Możecie podać je również z bitą śmietaną i frużeliną z wiśni. W takiej wersji również będzie smakować wyśmienicie :)
Aby cieszyć się najdelikatniejszą konsystencją pamiętajcie, by wyjąć ciasto z lodówki ok. 45 minut przed podaniem.

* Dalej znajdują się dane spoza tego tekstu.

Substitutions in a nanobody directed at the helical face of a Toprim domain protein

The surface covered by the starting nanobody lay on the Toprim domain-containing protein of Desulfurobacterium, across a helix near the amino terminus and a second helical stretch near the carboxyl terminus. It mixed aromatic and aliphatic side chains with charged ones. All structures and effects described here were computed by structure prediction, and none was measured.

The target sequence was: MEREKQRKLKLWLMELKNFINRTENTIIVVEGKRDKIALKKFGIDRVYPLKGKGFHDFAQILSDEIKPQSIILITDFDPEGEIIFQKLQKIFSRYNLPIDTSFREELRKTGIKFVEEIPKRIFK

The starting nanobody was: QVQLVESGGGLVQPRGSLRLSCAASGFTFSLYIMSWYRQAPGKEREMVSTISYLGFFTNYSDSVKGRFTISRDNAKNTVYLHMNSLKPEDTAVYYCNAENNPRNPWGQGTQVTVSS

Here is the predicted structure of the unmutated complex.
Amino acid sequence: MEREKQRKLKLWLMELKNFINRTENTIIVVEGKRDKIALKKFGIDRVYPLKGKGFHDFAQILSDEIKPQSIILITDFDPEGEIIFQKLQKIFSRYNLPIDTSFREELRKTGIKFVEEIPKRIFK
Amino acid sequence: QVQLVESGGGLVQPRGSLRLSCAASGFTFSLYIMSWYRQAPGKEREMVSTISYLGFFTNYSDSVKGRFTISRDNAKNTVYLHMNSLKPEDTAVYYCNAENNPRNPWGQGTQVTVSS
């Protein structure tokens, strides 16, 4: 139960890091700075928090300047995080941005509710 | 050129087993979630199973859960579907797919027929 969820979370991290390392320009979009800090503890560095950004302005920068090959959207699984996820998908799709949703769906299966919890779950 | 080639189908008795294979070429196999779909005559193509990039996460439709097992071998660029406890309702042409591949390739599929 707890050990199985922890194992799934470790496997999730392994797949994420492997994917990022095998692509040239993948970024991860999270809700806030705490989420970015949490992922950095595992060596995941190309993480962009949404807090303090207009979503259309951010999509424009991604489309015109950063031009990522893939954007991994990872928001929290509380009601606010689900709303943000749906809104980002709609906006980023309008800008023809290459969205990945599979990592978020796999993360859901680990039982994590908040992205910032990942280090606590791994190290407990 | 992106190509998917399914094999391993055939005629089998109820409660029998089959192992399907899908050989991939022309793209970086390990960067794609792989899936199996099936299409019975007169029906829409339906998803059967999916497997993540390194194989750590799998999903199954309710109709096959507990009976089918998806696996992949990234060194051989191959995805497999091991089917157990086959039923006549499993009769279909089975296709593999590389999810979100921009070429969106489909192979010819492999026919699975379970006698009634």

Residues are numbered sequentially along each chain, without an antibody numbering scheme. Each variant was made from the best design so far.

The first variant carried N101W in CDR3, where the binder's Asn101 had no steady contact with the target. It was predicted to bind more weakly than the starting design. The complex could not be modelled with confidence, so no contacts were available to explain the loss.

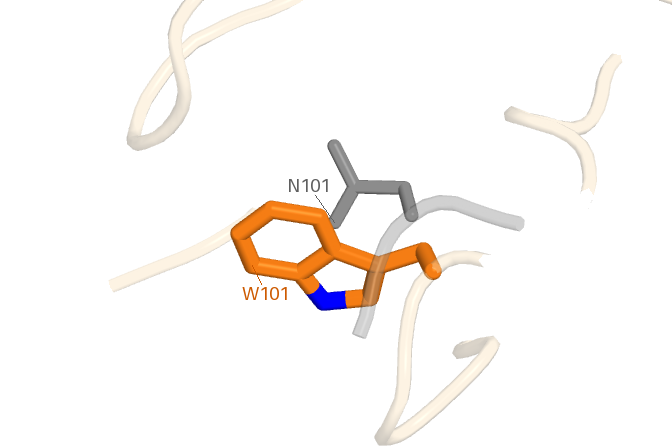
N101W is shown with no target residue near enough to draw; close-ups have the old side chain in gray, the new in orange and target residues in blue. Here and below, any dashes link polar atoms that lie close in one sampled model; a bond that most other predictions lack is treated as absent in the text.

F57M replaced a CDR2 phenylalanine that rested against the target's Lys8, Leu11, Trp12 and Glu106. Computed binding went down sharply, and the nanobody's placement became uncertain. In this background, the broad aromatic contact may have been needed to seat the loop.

Składniki na tortownicę o średnicy 22 cm
Biszkopt:
- 1 jajko
- 1 żółtko
- 1/4 szklanki cukru
- 1/4 szklanki mąki
- 2 płaskie łyżki kakao
- 2 łyżki wody
- 1/4 łyżeczki proszku do pieczenia
Poncz:
- 50-70 ml wódki malinowej lub wiśniowej
Mus czekoladowy:
- 200 g gorzkiej czekolady
- 200 g mlecznej czekolady
- 500 ml kremówki (300 + 200)
- 4 (sparzone!) jajka
- 1 łyżka cukru pudru
- 3 płaskie łyżeczki żelatyny
- 50 ml wrzątku
Dodatkowo:
- świeże owoce
Spód tortownicy wykładamy papierem do pieczenia.

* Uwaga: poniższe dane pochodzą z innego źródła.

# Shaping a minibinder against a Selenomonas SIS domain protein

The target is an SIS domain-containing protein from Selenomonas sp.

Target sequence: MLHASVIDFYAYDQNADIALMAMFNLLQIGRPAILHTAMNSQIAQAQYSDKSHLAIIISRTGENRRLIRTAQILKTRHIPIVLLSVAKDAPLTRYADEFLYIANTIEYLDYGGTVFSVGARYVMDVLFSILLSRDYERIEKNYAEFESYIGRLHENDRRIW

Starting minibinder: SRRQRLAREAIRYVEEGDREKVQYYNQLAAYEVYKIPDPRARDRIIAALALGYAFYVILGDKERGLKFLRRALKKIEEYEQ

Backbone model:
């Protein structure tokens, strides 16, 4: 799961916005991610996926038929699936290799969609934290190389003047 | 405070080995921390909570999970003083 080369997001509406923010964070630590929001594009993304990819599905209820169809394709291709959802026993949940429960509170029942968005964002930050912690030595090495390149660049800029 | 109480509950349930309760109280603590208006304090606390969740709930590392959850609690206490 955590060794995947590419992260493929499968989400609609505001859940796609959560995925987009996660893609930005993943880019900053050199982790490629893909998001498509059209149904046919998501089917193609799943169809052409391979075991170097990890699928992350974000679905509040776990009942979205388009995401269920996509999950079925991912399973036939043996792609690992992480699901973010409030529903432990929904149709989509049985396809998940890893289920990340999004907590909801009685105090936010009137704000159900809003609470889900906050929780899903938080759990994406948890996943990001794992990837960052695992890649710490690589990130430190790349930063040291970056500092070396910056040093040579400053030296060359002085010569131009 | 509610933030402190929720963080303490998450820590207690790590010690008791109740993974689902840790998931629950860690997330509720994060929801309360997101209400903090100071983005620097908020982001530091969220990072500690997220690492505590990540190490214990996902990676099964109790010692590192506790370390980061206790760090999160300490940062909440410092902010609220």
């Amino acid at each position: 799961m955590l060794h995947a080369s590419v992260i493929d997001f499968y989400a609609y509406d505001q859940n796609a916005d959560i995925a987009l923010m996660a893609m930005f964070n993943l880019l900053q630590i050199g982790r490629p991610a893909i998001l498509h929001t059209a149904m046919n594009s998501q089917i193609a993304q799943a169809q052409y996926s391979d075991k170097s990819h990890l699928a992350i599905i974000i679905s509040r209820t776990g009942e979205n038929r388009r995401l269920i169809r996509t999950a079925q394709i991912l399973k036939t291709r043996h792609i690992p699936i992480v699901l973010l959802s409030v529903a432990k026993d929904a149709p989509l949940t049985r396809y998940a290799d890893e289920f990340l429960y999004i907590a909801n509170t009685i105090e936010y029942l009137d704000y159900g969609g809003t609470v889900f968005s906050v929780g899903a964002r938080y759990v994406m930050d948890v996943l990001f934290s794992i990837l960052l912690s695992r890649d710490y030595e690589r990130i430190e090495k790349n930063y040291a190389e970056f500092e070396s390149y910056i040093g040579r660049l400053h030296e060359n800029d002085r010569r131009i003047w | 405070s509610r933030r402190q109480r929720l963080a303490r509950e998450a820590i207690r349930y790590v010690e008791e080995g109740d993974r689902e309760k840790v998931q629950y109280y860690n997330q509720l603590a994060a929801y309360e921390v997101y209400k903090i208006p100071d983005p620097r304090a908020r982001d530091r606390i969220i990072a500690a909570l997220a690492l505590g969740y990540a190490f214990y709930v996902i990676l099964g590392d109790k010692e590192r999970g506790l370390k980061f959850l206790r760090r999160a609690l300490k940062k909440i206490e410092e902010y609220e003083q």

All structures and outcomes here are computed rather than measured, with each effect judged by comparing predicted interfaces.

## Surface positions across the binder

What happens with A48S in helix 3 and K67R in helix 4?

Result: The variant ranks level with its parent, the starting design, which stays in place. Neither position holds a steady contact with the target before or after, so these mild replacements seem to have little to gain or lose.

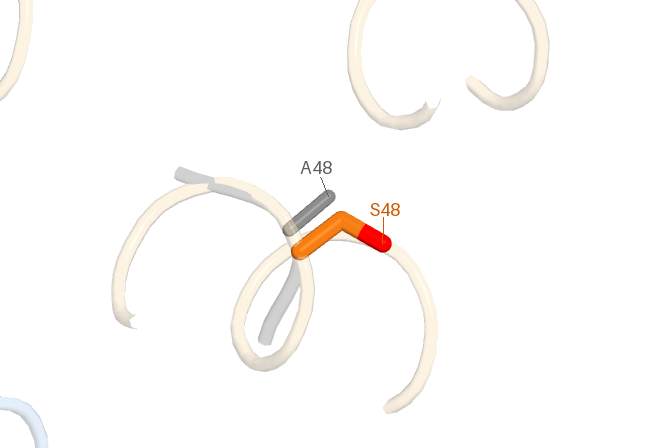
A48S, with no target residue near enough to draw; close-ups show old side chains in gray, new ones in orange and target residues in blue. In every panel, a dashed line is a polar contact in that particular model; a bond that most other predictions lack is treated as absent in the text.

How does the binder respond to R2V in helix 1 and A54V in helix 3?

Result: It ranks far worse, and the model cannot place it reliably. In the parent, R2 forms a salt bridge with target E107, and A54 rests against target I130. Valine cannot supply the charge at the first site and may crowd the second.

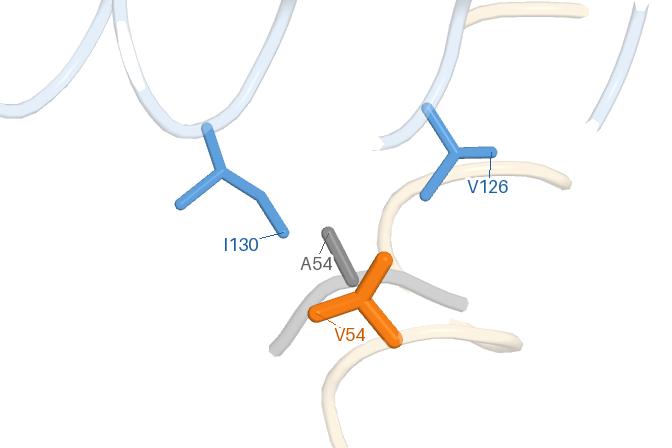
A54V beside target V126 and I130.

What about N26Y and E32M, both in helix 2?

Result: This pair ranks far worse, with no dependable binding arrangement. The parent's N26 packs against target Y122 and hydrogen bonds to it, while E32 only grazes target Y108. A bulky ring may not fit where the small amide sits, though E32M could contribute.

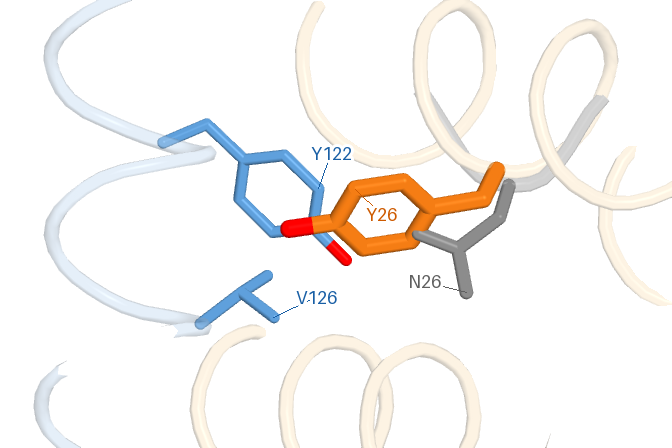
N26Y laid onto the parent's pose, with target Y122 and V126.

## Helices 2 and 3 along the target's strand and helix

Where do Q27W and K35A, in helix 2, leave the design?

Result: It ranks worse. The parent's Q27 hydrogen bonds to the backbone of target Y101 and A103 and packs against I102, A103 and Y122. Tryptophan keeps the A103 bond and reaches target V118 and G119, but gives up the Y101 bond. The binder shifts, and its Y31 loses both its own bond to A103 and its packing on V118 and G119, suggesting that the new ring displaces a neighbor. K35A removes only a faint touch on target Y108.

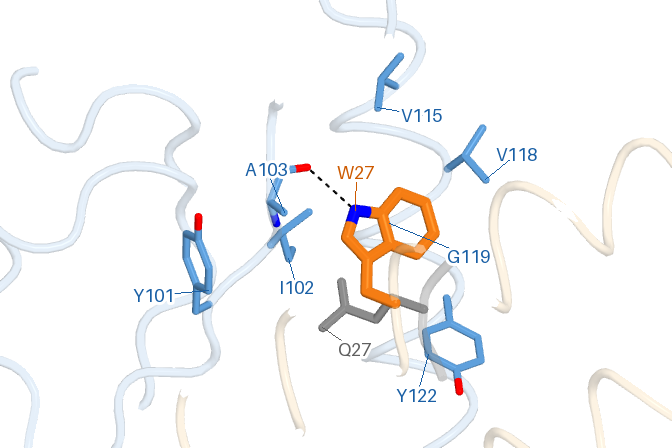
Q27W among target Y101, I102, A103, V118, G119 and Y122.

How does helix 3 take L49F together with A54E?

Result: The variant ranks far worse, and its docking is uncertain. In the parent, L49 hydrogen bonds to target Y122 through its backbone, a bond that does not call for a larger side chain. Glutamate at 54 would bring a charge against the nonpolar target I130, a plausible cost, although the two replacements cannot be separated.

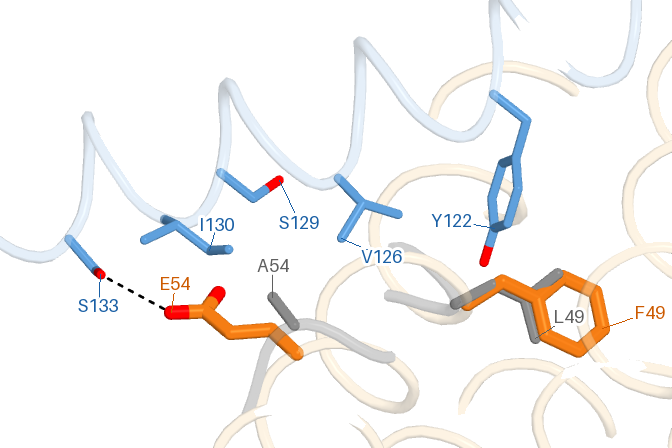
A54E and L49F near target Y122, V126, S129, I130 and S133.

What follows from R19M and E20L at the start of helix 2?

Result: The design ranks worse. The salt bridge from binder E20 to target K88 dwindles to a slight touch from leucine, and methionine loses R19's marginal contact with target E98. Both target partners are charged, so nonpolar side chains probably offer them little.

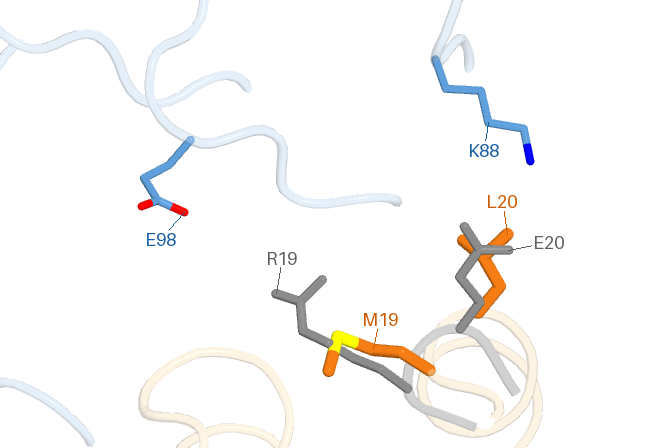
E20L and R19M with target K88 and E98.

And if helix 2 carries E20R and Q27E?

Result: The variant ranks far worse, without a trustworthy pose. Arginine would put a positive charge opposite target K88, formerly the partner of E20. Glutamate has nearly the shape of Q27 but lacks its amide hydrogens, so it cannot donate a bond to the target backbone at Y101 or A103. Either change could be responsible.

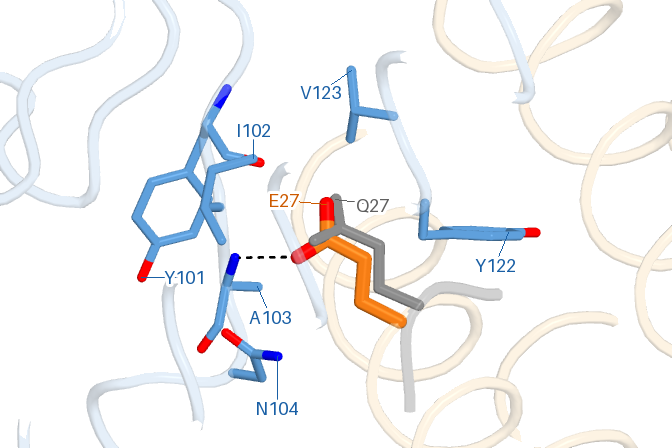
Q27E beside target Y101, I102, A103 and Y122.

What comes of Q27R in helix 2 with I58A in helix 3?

Piekarnik nagrzewamy do 180 stopni.
Jajko, żółtko oraz cukier łączymy ze sobą i miksujemy przez około 5 minut na najwyższych obrotach miksera.
Kiedy powstanie jasna, puszysta masa dodajemy wodę, a następnie mąkę przesianą z proszkiem do pieczenia i kakao.
Miksujemy na najwolniejszych obrotach, tylko do chwili połączenia się składników.
Ciasto przelewamy do tortownicy i wstawiamy do piekarnika. Pieczemy do suchego patyczka, ok. 12-14 minut.
Po wyjęciu z piekarnika biszkopt odstawiamy do całkowitego wystygnięcia, a następnie zdejmujemy z niego papier i ponownie umieszczamy go w formie. Skrapiamy obficie wódką.
W taki sposób, by nie dotykała wody, nad garnkiem z gotującą się wodą umieszczamy miskę.
Wlewamy do niej 200 ml kremówki i dodajemy drobno posiekaną czekoladę. Całość mieszamy do chwili powstania gładkiej, jednolitej masy. Mieszając od czasu do czasu czekoladę odstawiamy do wystygnięcia.
Żelatynę rozpuszczamy we wrzątku i odstawiamy do wystygnięcia.
Oddzielone od żółtek białka łączymy z cukrem pudrem i ubijamy na bardzo sztywną pianę.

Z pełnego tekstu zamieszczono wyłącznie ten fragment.